Killian memarkirkan McLaren Elva miliknya. Ia pun berjalan menyusuri tempat itu. Dirinya tidak menyangka ternyata ada tempat seindah ini di Berlin. Matanya melihat ke laut yang tenang itu.

"Kakak.." seorang anak kecil mendongkakkan wajahnya saat merasa ada yang mendekat. Wajah cantiknya dipenuhi air mata.

Killian mendekatinya "jangan menangis, kakak akan selalu ada di sisimu". Killian memeluknya.

"Aku sendirian kak..". Air mata itu kembali lolos pada pipi gembulnya.

"Kakak disini, tidak akan meninggalkan adik kesayanganku ini".
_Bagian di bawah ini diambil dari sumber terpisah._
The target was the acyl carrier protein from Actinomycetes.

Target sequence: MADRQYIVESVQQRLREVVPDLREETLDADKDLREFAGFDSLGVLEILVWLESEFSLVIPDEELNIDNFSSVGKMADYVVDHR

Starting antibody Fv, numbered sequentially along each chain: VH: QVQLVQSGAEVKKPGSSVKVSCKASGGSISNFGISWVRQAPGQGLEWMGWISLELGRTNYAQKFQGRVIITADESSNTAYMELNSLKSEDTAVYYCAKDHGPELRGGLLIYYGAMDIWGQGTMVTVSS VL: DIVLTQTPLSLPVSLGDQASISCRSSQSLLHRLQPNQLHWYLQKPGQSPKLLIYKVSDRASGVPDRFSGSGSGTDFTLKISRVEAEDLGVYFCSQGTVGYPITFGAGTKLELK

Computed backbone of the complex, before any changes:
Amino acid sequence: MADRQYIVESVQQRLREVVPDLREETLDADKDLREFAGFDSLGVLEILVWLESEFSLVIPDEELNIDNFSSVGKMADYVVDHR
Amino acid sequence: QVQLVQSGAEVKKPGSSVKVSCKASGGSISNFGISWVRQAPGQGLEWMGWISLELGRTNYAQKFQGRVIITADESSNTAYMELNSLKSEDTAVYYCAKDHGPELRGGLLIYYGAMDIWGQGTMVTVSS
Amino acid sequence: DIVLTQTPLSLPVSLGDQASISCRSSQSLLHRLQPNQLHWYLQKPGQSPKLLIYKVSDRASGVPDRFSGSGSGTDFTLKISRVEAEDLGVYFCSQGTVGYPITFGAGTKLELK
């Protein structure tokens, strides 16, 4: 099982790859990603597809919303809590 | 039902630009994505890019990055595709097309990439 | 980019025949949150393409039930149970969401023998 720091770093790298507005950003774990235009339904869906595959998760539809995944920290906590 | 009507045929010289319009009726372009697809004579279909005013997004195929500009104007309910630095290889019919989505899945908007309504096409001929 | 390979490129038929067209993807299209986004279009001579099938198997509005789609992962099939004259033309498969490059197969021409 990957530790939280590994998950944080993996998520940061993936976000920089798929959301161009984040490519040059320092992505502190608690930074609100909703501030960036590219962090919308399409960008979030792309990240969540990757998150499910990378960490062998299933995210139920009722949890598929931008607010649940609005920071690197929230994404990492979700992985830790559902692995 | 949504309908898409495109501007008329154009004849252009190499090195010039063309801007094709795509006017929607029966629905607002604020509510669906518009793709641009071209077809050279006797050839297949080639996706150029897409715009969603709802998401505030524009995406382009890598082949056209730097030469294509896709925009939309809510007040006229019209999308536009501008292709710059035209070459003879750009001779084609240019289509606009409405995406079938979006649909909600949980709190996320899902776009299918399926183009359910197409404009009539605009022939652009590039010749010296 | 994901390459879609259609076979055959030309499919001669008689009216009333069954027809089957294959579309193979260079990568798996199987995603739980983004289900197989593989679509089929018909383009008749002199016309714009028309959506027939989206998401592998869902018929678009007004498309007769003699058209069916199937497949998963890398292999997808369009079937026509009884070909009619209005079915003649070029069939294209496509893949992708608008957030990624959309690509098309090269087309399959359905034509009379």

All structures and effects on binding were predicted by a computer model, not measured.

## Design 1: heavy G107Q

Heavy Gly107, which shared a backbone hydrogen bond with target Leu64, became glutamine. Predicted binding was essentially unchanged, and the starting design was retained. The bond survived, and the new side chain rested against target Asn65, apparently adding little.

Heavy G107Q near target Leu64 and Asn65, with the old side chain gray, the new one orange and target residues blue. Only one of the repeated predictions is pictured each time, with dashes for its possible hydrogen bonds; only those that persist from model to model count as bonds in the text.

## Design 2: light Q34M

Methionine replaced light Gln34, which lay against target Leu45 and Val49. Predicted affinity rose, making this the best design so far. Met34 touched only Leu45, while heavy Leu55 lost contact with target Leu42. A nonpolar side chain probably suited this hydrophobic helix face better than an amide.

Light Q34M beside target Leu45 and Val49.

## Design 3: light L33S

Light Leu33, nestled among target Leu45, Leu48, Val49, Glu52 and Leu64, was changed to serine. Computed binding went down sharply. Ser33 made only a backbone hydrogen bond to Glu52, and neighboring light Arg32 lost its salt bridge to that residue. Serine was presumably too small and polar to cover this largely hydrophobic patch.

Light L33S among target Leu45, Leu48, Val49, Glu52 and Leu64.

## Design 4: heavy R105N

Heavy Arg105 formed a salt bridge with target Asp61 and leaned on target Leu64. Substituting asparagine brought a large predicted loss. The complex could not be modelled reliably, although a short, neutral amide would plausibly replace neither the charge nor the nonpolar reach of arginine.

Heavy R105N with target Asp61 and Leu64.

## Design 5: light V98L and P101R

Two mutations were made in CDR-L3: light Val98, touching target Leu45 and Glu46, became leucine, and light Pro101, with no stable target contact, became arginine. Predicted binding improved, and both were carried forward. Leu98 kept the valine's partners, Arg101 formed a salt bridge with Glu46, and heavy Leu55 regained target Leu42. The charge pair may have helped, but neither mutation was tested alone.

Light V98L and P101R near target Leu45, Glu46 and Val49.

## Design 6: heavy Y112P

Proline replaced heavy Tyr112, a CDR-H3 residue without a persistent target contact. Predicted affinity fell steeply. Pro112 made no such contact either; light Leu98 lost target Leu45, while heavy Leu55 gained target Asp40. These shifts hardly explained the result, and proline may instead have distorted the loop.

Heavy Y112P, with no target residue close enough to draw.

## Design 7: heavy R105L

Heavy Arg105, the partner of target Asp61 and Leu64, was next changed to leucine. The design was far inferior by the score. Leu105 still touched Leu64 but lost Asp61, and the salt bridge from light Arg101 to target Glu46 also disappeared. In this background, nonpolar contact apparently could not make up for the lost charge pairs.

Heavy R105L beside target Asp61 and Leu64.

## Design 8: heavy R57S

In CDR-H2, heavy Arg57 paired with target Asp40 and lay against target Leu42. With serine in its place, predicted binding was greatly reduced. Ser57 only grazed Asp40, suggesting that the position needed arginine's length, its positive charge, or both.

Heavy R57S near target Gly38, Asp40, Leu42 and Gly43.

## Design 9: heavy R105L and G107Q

Anak itu melirik ke arah Killian.

"Kakak janji tidak akan meninggalkanku?".

"Janji".

Ingatan masa lalu, janji yang dahulu ia ucapkan hanya sekedar janji sahaja.

"Nyatanya kau yang meninggalkan lebih dahulu". Killian tersenyum miris.
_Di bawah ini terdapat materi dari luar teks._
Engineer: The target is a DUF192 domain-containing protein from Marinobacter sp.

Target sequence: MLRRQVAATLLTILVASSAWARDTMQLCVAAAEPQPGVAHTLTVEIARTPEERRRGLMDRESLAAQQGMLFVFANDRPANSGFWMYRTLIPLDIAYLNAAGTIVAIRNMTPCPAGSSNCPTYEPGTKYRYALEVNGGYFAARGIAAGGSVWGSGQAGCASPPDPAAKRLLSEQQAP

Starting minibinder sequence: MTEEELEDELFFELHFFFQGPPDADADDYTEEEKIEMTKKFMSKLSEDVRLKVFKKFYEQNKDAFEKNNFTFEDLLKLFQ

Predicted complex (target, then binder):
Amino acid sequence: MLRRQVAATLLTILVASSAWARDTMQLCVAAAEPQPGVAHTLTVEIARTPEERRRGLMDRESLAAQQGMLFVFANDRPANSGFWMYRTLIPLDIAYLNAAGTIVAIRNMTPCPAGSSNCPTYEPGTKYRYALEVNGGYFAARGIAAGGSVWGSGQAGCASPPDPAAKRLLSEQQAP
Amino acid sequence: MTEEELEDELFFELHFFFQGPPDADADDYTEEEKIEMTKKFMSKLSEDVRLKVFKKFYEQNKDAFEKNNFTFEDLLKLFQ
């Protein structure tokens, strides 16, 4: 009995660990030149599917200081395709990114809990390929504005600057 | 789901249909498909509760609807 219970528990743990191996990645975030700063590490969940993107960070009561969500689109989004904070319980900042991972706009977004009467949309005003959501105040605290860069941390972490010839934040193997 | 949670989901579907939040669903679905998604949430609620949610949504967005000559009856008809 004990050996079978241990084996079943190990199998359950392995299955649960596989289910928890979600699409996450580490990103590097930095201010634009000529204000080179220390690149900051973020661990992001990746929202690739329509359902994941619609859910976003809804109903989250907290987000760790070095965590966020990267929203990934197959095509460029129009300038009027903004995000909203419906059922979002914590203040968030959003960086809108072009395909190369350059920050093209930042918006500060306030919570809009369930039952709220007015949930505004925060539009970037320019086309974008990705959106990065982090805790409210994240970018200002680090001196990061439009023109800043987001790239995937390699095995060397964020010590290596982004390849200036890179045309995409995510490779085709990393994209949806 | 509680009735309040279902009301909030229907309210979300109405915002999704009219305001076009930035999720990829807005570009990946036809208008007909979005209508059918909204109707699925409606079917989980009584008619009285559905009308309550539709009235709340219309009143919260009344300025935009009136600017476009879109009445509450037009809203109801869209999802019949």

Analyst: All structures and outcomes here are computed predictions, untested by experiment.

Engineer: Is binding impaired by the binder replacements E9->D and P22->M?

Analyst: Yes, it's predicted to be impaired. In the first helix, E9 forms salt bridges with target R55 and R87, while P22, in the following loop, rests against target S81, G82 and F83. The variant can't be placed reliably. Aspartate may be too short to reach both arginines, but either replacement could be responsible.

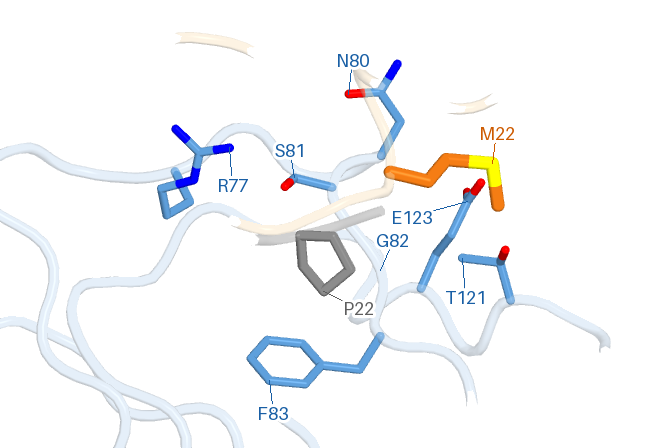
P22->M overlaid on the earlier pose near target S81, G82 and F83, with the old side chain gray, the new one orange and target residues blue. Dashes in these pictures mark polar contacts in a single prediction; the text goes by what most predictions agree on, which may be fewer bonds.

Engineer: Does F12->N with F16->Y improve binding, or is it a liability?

Tidak bisakah sekali saja dunia ini memberikan kedamaian padanya? Dia lelah sekali rasanya. Ingin menyerah tetapi adiknya pasti akan merasa kecewa karena ia tidak menemukan pelakunya.
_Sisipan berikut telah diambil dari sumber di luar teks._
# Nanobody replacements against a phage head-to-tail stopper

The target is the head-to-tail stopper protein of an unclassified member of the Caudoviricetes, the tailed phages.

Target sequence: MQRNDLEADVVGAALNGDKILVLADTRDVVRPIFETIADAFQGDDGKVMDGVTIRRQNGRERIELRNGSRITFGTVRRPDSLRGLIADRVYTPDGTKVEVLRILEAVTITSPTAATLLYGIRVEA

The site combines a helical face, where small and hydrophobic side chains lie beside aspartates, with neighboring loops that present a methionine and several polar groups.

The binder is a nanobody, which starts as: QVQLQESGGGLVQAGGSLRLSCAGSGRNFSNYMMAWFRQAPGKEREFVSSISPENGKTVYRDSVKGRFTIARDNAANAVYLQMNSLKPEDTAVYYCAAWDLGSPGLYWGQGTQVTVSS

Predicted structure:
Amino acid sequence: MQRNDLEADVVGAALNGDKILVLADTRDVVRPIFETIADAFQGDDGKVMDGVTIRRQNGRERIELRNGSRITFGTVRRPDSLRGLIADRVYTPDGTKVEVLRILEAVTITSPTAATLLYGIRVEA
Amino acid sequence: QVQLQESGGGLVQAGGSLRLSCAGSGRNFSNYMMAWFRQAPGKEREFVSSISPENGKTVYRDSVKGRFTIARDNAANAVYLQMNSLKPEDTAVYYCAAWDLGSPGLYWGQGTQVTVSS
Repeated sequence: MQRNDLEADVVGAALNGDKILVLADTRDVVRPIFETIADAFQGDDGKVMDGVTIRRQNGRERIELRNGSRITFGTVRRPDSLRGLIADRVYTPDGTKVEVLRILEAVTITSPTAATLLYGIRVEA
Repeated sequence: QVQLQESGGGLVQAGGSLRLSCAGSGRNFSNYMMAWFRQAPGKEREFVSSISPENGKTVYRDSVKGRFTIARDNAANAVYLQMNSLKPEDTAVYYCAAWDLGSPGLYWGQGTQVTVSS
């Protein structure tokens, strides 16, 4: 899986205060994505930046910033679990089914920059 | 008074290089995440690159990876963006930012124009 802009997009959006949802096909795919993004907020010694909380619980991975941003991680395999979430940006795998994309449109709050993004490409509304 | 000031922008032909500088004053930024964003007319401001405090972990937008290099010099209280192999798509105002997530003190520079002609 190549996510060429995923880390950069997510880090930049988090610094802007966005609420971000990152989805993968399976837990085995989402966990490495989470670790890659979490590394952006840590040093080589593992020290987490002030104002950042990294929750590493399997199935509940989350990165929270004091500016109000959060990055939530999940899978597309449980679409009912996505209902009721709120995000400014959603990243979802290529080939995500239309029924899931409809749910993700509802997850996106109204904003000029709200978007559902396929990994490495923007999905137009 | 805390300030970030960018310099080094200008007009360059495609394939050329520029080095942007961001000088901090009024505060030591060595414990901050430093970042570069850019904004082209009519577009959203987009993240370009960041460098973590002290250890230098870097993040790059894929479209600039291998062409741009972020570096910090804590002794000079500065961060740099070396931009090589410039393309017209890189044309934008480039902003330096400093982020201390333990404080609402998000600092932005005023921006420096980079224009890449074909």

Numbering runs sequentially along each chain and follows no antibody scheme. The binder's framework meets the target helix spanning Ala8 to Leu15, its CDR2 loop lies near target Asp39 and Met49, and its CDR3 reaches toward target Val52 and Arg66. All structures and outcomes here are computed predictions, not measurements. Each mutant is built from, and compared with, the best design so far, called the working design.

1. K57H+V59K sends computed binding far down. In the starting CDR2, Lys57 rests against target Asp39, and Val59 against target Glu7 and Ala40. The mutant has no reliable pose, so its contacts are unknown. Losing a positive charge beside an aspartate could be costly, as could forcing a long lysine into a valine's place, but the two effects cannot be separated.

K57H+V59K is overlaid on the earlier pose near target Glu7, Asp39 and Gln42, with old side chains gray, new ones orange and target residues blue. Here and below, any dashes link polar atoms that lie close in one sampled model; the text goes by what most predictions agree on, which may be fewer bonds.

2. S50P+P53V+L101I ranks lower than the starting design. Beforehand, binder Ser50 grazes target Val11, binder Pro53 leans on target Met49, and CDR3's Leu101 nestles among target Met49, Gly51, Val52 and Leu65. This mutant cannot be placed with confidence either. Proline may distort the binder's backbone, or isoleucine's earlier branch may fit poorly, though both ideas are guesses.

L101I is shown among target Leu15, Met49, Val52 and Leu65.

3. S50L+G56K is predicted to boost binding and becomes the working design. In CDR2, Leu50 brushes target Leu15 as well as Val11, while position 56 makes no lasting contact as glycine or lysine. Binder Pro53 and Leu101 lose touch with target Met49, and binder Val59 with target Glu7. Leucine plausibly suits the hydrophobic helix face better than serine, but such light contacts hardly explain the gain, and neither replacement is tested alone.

"Akh.. tiba-tiba aku merindukannya". Sejenak wajah seseorang terlintas dalam kepalanya. Seseorang yang ia rasa mampu memberikan kedamaian padanya.

Killian mengalihkan pandangannya. Sejenak terhenti saat melihat seseorang di ujung sana. Seperti tidak asing. Ia pun menajamkan penglihatannya. Dan.. Killian tersenyum.

-
-
-

"Huft.. inhale Exhale". Berulang kali kalimat itu Ana ucapkan. Obatnya memang efektif tapi dia masih butuh pengalihan.

Ana tidak sadar kalau saat ini ada seseorang yang berjalan mendekat.

"Inhale Ex-". Kalimat itu terhenti saat ada yang menyapa. Ana pun menoleh ke belakang.

Ana mengerjap, kali ini apa lagi? Kebetulan bertemu? Dia ragu akan hal itu sekarang, pria ini seperti penguntit saja pikirnya.

"Why you here? Ah, maksudku bagaimana kau bisa ketempat yang jarang di temui oleh orang?". Ungkap Ana.

Killian tersenyum, pasti wanita di depannya ini menganggap dia adalah penguntit.

"Aku hanya singgah untuk bersantai, tapi ternyata aku melihat seseorang yang tidak asing".

"Hmm". Ana mengangguk paham.

"Kau sendiri apa yang kau lakukakn di tempat sepi seperti ini".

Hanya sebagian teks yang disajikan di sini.